Aim of the exercise =
Within the lines below, the span from the line with "## L12G, L22I and V62A" to the line with "## I11Y, D16F and T23M", both ends included, is to be reproduced exactly, with pictures omitted.

Data extracted from a collection =

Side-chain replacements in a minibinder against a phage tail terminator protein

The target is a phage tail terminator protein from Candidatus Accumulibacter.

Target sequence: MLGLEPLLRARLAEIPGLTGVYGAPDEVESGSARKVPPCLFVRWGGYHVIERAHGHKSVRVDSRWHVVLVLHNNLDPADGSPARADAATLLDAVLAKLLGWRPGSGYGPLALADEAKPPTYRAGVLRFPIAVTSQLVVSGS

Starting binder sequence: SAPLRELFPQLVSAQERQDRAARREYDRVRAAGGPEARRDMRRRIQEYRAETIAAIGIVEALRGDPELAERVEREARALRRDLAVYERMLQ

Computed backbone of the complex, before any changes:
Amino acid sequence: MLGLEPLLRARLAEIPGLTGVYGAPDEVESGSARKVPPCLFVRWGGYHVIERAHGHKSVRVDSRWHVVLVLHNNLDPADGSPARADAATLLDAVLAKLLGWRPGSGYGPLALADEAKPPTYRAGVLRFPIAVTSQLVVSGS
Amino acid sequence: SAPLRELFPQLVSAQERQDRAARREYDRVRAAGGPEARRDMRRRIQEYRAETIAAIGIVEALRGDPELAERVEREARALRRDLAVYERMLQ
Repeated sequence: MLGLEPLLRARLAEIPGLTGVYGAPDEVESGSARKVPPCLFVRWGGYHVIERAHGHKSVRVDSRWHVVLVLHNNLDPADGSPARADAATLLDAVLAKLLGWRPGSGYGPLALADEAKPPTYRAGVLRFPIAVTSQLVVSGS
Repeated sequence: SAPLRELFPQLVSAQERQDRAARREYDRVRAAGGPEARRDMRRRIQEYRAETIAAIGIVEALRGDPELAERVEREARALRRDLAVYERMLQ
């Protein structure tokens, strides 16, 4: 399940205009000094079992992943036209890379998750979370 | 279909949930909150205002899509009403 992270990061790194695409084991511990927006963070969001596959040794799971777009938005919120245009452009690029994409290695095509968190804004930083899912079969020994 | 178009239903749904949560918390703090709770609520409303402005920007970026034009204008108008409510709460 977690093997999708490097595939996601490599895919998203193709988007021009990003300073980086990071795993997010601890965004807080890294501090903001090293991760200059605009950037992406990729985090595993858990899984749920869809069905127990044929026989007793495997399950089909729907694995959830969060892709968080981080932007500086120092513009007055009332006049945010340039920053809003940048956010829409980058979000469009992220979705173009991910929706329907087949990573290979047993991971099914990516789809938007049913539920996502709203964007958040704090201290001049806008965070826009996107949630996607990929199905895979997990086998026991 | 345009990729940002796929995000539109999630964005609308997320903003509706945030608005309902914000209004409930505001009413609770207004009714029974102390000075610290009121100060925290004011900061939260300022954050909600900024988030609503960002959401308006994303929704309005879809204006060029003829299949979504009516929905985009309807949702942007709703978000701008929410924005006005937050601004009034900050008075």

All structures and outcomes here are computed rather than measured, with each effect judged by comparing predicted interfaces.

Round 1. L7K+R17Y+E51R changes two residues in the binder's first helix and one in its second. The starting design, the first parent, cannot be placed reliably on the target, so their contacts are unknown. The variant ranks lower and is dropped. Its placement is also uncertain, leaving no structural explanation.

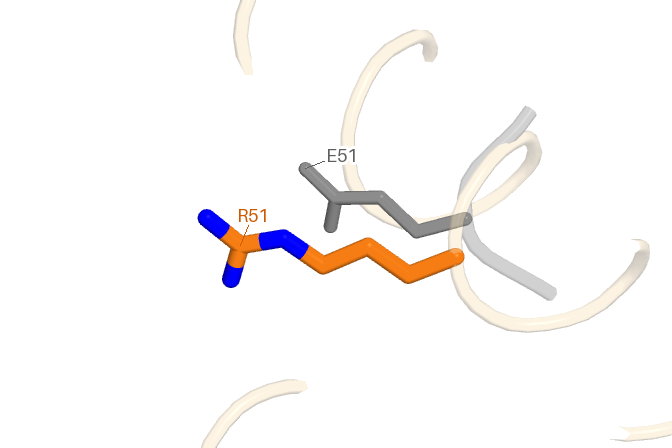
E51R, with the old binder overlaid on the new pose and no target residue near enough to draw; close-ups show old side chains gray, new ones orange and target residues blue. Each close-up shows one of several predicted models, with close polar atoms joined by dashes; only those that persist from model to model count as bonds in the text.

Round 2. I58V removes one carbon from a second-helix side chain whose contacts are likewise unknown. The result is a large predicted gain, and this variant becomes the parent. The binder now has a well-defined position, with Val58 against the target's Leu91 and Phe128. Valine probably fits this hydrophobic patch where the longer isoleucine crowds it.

--

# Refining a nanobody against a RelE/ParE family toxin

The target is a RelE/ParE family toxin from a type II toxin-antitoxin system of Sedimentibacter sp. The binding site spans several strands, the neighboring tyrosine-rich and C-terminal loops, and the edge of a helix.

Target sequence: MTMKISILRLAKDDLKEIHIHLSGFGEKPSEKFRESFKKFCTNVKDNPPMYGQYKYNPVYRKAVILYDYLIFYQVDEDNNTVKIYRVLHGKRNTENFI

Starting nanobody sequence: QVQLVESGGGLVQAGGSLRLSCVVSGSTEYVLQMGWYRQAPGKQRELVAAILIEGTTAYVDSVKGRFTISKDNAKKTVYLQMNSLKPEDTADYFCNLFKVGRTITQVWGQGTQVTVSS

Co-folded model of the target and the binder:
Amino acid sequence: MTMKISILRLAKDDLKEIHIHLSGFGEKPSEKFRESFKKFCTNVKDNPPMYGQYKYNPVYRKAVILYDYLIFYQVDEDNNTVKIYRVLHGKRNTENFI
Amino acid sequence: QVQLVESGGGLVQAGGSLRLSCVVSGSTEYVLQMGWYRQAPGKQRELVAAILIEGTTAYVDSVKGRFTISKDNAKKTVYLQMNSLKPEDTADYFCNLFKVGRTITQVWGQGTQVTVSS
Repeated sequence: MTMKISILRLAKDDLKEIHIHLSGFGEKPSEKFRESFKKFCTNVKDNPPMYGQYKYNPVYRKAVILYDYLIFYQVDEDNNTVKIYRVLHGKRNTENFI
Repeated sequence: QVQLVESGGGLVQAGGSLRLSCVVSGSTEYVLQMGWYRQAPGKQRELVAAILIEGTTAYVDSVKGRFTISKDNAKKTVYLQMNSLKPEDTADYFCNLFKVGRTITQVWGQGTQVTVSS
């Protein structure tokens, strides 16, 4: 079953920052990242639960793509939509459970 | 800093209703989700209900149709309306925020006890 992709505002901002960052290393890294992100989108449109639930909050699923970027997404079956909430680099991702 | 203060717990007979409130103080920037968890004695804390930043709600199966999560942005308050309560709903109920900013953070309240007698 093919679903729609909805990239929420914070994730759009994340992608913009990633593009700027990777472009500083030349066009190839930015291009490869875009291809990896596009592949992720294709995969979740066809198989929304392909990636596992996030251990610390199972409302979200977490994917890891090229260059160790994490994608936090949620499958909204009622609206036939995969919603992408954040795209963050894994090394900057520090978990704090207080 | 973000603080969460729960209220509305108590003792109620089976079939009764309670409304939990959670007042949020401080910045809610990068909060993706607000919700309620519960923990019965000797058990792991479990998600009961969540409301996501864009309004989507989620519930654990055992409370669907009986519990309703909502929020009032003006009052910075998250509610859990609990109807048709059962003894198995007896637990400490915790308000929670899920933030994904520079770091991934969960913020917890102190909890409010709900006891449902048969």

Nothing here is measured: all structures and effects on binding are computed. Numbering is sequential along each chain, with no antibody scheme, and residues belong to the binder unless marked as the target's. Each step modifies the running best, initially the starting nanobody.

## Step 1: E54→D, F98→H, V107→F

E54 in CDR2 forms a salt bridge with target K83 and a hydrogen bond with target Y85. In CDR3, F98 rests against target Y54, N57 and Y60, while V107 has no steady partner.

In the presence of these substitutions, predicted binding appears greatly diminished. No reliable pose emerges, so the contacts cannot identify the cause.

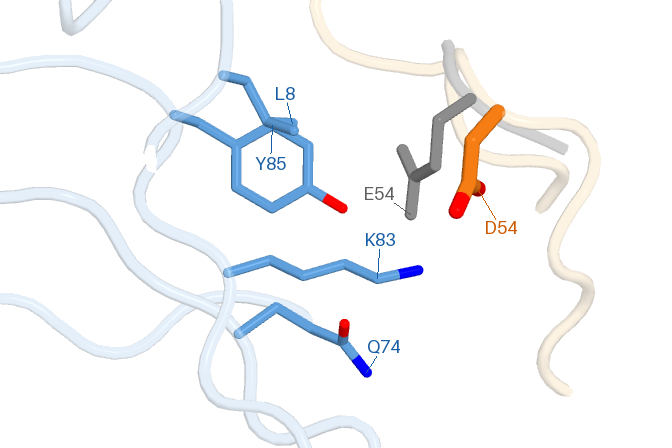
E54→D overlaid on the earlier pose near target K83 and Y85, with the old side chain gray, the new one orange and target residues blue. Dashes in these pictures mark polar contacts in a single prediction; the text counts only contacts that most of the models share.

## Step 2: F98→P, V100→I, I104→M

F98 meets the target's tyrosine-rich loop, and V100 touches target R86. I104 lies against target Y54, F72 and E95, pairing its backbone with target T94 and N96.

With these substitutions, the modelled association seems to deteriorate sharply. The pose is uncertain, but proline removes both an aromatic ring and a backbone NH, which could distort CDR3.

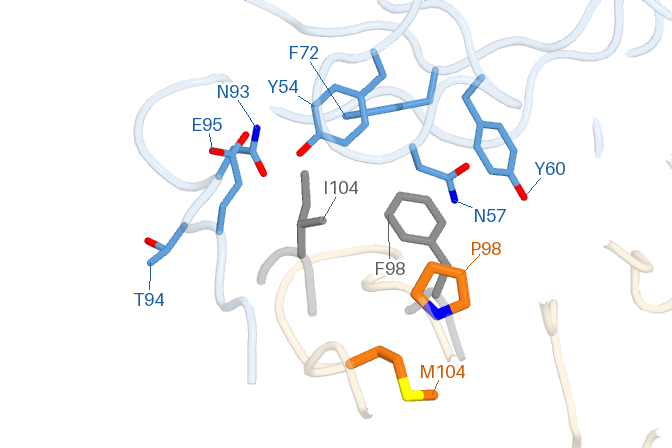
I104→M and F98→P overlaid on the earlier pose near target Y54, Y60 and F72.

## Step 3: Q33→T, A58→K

...

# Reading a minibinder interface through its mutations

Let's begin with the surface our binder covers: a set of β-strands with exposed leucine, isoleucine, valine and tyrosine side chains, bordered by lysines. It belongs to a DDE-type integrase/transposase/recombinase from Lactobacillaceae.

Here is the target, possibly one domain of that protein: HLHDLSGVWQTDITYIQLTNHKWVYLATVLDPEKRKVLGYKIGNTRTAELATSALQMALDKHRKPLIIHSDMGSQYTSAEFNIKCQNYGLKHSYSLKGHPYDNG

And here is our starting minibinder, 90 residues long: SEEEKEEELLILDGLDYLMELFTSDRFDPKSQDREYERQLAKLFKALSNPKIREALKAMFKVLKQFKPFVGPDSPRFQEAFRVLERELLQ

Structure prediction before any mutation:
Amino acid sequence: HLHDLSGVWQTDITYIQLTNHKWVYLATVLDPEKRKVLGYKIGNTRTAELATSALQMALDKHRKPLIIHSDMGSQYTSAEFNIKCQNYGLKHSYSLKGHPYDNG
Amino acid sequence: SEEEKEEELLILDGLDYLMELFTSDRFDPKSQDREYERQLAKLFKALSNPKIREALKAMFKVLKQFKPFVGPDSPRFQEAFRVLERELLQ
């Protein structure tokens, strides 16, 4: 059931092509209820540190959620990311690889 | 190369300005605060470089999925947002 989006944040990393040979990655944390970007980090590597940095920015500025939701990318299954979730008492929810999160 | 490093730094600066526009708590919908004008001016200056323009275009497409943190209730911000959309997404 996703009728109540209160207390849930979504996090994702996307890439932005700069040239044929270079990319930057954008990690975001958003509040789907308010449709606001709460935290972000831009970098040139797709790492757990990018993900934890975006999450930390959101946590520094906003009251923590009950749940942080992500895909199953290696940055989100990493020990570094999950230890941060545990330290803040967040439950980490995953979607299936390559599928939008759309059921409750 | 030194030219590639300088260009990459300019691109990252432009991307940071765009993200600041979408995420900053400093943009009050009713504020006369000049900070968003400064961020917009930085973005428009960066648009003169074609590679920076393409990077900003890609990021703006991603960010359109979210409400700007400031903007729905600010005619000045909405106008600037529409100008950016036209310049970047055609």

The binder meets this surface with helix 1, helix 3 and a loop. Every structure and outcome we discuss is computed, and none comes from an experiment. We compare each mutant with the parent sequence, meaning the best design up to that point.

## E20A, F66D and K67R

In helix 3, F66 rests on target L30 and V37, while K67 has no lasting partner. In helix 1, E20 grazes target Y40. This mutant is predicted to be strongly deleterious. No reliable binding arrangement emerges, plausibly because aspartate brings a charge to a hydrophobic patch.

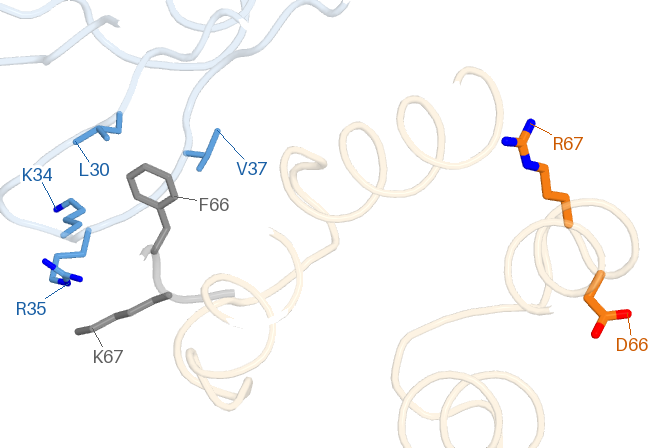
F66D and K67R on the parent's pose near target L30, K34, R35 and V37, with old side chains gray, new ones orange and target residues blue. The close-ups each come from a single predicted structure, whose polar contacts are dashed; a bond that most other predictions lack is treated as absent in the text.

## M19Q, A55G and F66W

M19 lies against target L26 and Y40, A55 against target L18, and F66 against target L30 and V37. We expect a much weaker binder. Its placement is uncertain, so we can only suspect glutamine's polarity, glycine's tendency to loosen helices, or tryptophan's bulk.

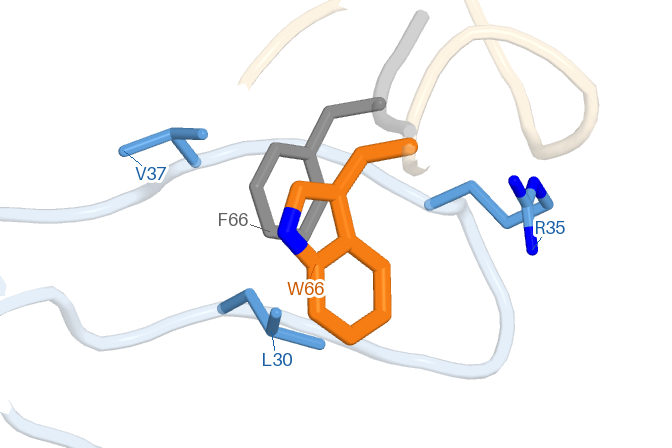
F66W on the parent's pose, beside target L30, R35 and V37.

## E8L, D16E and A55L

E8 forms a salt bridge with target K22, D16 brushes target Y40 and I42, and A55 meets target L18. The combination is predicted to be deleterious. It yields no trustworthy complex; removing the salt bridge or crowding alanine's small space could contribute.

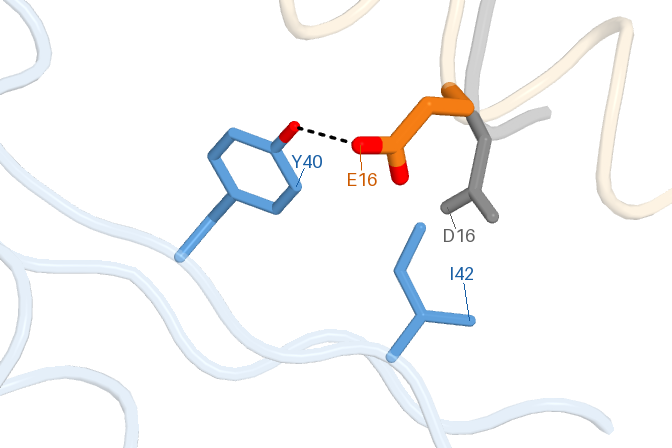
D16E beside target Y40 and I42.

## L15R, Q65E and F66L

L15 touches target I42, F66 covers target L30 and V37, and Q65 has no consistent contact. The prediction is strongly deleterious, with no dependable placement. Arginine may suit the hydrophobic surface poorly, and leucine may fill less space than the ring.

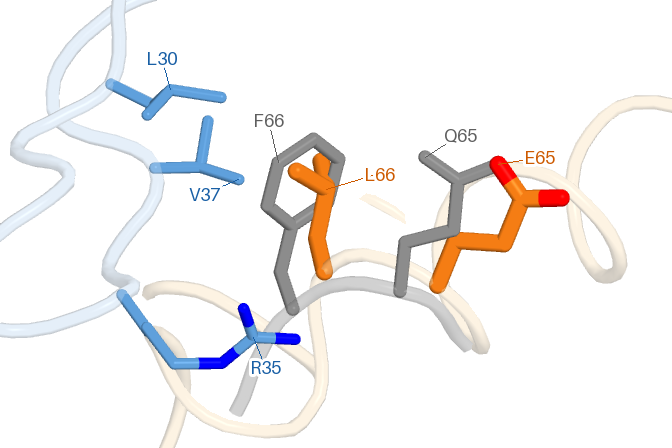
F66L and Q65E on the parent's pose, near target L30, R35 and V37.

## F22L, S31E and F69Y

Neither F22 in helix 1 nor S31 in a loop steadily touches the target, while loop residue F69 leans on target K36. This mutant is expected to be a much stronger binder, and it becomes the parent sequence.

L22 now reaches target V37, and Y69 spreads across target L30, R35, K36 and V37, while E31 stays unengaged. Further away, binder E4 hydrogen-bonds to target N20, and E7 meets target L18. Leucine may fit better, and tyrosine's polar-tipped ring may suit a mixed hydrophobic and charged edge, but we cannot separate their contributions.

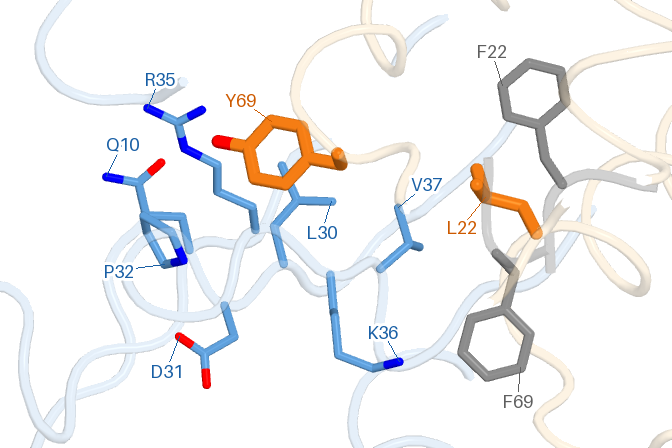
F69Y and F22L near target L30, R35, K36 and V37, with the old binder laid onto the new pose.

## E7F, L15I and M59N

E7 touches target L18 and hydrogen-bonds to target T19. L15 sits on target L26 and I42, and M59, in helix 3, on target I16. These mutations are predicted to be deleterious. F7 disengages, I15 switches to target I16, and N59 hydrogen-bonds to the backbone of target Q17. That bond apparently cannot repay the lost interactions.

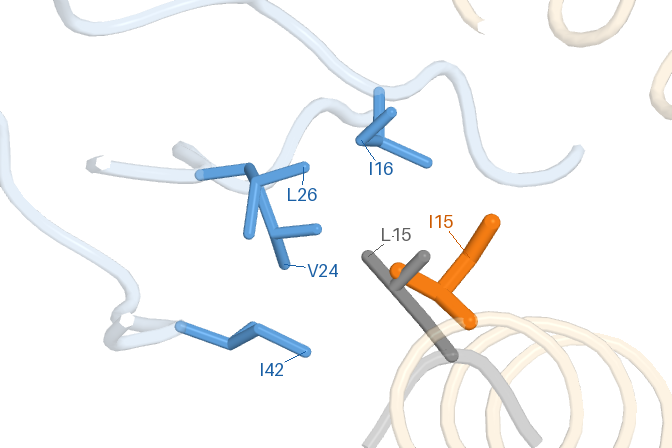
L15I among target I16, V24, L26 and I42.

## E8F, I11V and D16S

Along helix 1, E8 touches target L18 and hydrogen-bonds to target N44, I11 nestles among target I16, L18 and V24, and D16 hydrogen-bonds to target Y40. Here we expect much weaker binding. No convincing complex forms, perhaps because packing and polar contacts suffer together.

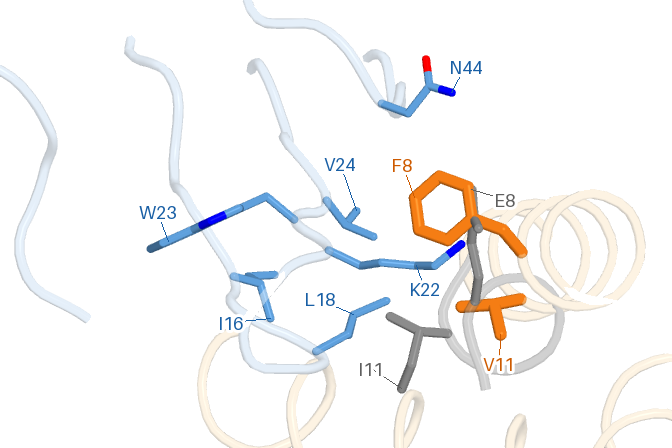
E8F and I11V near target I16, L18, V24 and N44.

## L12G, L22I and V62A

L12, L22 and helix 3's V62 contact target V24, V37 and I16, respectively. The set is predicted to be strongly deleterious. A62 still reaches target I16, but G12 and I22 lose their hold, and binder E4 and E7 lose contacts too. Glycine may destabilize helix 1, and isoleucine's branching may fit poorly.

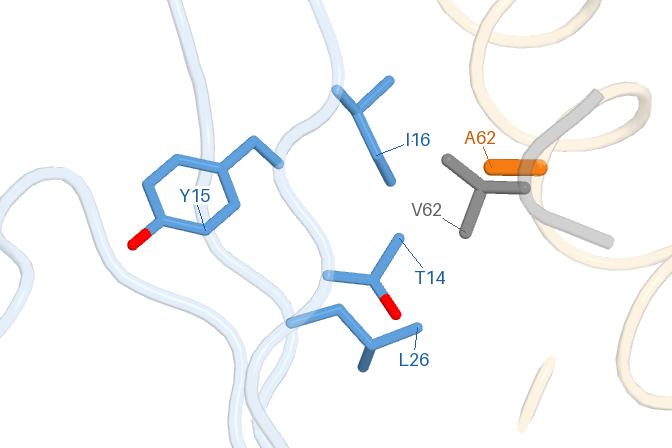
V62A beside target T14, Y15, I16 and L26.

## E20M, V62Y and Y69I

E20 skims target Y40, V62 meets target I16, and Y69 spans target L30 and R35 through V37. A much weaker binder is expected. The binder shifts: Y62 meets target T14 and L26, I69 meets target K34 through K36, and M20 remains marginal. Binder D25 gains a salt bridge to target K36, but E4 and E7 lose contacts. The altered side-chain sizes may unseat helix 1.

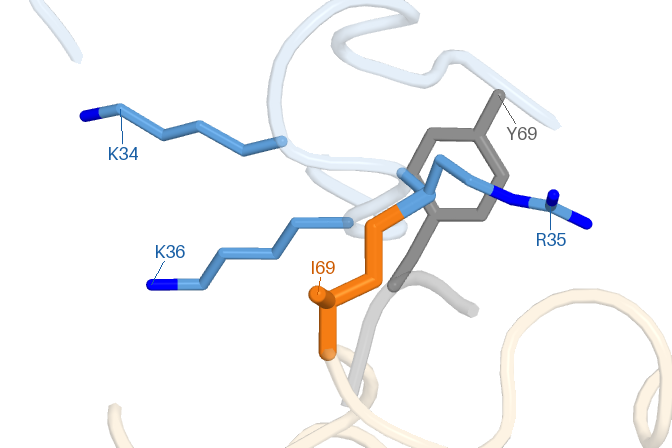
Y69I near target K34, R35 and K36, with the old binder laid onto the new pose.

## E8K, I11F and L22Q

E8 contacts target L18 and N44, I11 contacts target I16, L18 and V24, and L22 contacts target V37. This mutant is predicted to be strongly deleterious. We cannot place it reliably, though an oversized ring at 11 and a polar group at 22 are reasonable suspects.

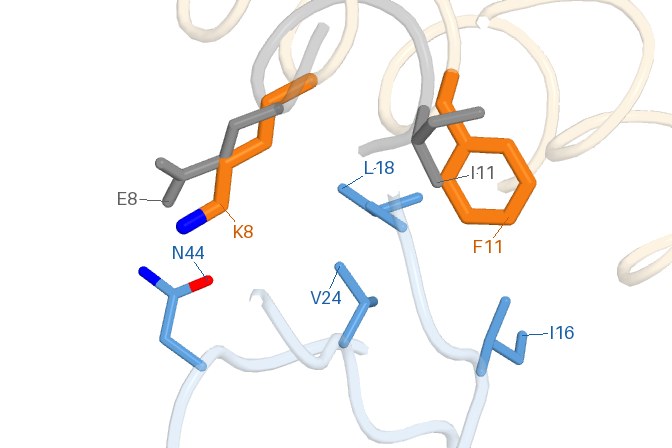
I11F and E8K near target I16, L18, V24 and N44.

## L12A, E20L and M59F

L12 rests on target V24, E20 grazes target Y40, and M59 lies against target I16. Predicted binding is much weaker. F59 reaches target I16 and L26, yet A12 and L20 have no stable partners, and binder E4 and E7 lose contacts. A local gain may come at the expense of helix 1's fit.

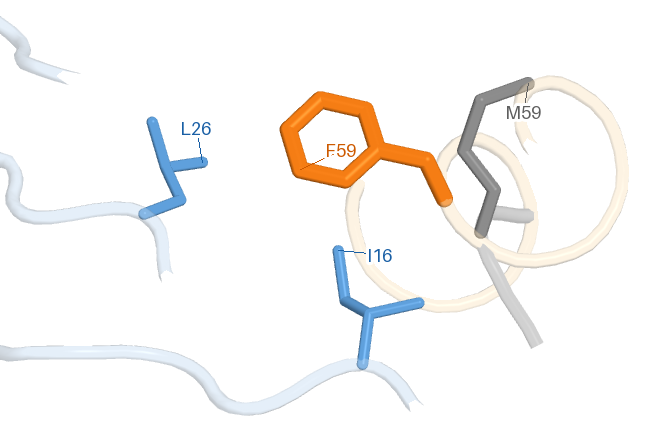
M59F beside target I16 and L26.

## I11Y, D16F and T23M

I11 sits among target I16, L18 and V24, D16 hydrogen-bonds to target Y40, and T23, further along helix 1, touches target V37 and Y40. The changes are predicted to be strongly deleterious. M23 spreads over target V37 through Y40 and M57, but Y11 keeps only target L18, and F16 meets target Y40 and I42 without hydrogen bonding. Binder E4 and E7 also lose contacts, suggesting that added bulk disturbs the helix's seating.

Written solution =
## L12G, L22I and V62A

L12, L22 and helix 3's V62 contact target V24, V37 and I16, respectively. The set is predicted to be strongly deleterious. A62 still reaches target I16, but G12 and I22 lose their hold, and binder E4 and E7 lose contacts too. Glycine may destabilize helix 1, and isoleucine's branching may fit poorly.

V62A beside target T14, Y15, I16 and L26.

## E20M, V62Y and Y69I

E20 skims target Y40, V62 meets target I16, and Y69 spans target L30 and R35 through V37. A much weaker binder is expected. The binder shifts: Y62 meets target T14 and L26, I69 meets target K34 through K36, and M20 remains marginal. Binder D25 gains a salt bridge to target K36, but E4 and E7 lose contacts. The altered side-chain sizes may unseat helix 1.

Y69I near target K34, R35 and K36, with the old binder laid onto the new pose.

## E8K, I11F and L22Q

E8 contacts target L18 and N44, I11 contacts target I16, L18 and V24, and L22 contacts target V37. This mutant is predicted to be strongly deleterious. We cannot place it reliably, though an oversized ring at 11 and a polar group at 22 are reasonable suspects.

I11F and E8K near target I16, L18, V24 and N44.

## L12A, E20L and M59F

L12 rests on target V24, E20 grazes target Y40, and M59 lies against target I16. Predicted binding is much weaker. F59 reaches target I16 and L26, yet A12 and L20 have no stable partners, and binder E4 and E7 lose contacts. A local gain may come at the expense of helix 1's fit.

M59F beside target I16 and L26.

## I11Y, D16F and T23M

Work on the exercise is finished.